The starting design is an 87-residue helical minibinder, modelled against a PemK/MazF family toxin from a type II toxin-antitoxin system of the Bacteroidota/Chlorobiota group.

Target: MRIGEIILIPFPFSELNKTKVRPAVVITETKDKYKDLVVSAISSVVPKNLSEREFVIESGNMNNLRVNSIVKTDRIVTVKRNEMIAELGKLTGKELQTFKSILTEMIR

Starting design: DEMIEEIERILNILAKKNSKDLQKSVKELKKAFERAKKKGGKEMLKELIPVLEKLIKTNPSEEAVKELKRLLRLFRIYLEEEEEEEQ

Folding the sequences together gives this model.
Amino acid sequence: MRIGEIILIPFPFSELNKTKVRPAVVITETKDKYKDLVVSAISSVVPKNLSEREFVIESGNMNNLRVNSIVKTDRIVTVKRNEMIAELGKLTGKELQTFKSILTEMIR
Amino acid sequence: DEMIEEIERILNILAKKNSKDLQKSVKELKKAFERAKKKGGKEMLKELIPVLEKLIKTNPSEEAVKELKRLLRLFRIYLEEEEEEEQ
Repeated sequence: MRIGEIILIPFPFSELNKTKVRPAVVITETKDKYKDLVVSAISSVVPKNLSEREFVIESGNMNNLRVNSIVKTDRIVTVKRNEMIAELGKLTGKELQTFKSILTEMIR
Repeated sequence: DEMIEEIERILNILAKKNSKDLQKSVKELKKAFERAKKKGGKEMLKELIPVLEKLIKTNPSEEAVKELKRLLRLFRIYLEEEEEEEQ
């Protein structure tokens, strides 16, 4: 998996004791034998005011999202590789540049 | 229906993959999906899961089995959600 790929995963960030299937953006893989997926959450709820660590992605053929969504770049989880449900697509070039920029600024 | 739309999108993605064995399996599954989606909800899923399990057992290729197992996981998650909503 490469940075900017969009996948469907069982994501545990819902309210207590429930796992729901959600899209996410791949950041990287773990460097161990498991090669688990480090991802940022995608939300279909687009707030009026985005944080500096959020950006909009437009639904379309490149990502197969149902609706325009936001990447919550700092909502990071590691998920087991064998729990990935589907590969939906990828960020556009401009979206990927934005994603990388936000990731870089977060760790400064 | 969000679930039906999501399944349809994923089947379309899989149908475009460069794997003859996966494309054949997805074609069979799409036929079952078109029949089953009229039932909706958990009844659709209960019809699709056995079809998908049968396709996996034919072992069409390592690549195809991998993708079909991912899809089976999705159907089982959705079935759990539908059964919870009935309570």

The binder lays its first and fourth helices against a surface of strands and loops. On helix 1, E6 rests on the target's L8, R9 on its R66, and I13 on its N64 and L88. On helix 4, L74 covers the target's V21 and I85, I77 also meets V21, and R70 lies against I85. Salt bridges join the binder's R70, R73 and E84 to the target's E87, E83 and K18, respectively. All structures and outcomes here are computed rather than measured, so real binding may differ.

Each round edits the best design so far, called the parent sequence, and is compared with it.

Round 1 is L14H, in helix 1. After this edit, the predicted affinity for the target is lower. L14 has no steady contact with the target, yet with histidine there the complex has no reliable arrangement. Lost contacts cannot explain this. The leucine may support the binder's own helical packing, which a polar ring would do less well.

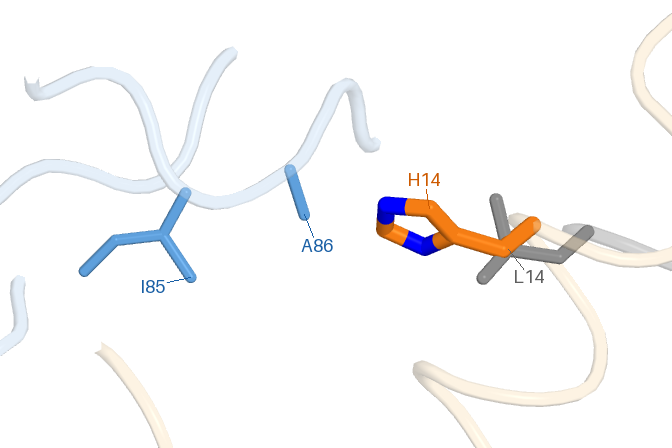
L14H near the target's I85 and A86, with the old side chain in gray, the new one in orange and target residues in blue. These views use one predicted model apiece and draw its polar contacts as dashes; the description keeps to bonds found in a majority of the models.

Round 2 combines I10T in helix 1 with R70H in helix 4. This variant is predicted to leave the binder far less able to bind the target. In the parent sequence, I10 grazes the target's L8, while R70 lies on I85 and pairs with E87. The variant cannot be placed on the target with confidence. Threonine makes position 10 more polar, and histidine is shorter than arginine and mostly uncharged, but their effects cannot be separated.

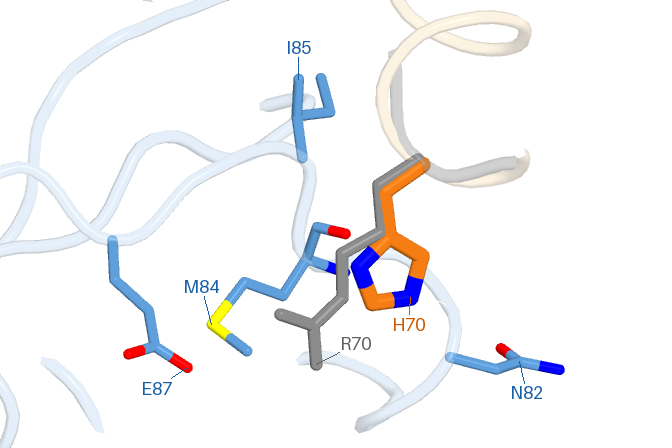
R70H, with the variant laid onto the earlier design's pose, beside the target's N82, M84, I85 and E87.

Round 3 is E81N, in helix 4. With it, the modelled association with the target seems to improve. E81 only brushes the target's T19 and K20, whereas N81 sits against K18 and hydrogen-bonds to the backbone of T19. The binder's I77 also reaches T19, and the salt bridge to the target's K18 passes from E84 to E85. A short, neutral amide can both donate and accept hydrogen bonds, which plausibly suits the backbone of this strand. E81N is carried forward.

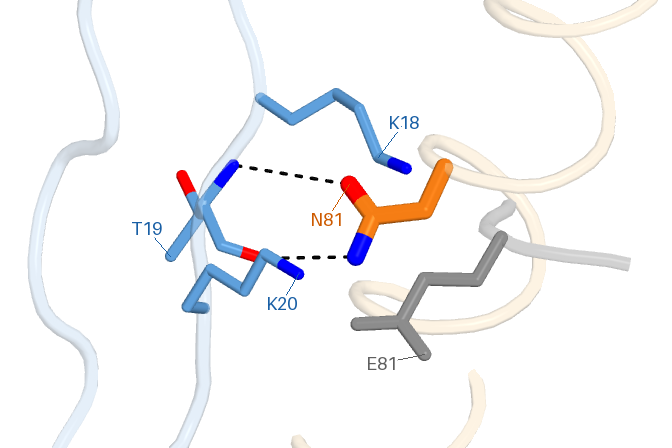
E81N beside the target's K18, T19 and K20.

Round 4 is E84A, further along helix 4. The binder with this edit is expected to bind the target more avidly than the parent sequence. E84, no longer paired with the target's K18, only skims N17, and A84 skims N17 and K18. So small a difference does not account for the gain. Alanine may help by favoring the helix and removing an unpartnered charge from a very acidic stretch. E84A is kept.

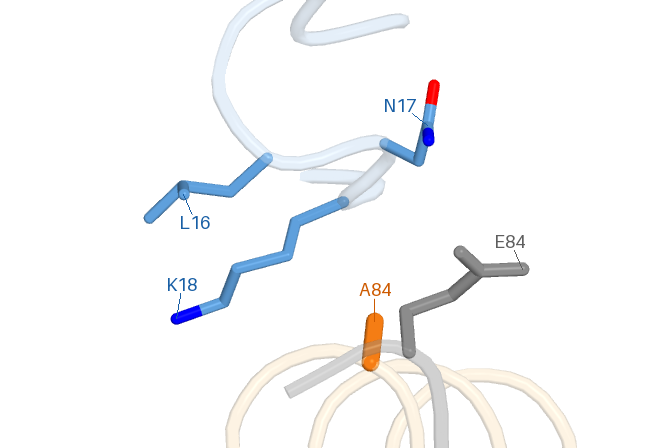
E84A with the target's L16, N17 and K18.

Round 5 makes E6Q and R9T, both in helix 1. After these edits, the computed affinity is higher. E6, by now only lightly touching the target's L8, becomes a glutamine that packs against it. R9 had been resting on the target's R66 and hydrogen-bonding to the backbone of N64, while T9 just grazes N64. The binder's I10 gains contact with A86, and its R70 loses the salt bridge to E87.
= = =
ACTION ITEM:
Would you please copy, exactly and only, the lines from the one with "Round 3 is E81N, in" through the end of the entries above, skipping every picture?

EXERCISE RESPONSE:
Round 3 is E81N, in helix 4. With it, the modelled association with the target seems to improve. E81 only brushes the target's T19 and K20, whereas N81 sits against K18 and hydrogen-bonds to the backbone of T19. The binder's I77 also reaches T19, and the salt bridge to the target's K18 passes from E84 to E85. A short, neutral amide can both donate and accept hydrogen bonds, which plausibly suits the backbone of this strand. E81N is carried forward.

E81N beside the target's K18, T19 and K20.

Round 4 is E84A, further along helix 4. The binder with this edit is expected to bind the target more avidly than the parent sequence. E84, no longer paired with the target's K18, only skims N17, and A84 skims N17 and K18. So small a difference does not account for the gain. Alanine may help by favoring the helix and removing an unpartnered charge from a very acidic stretch. E84A is kept.

E84A with the target's L16, N17 and K18.

Round 5 makes E6Q and R9T, both in helix 1. After these edits, the computed affinity is higher. E6, by now only lightly touching the target's L8, becomes a glutamine that packs against it. R9 had been resting on the target's R66 and hydrogen-bonding to the backbone of N64, while T9 just grazes N64. The binder's I10 gains contact with A86, and its R70 loses the salt bridge to E87.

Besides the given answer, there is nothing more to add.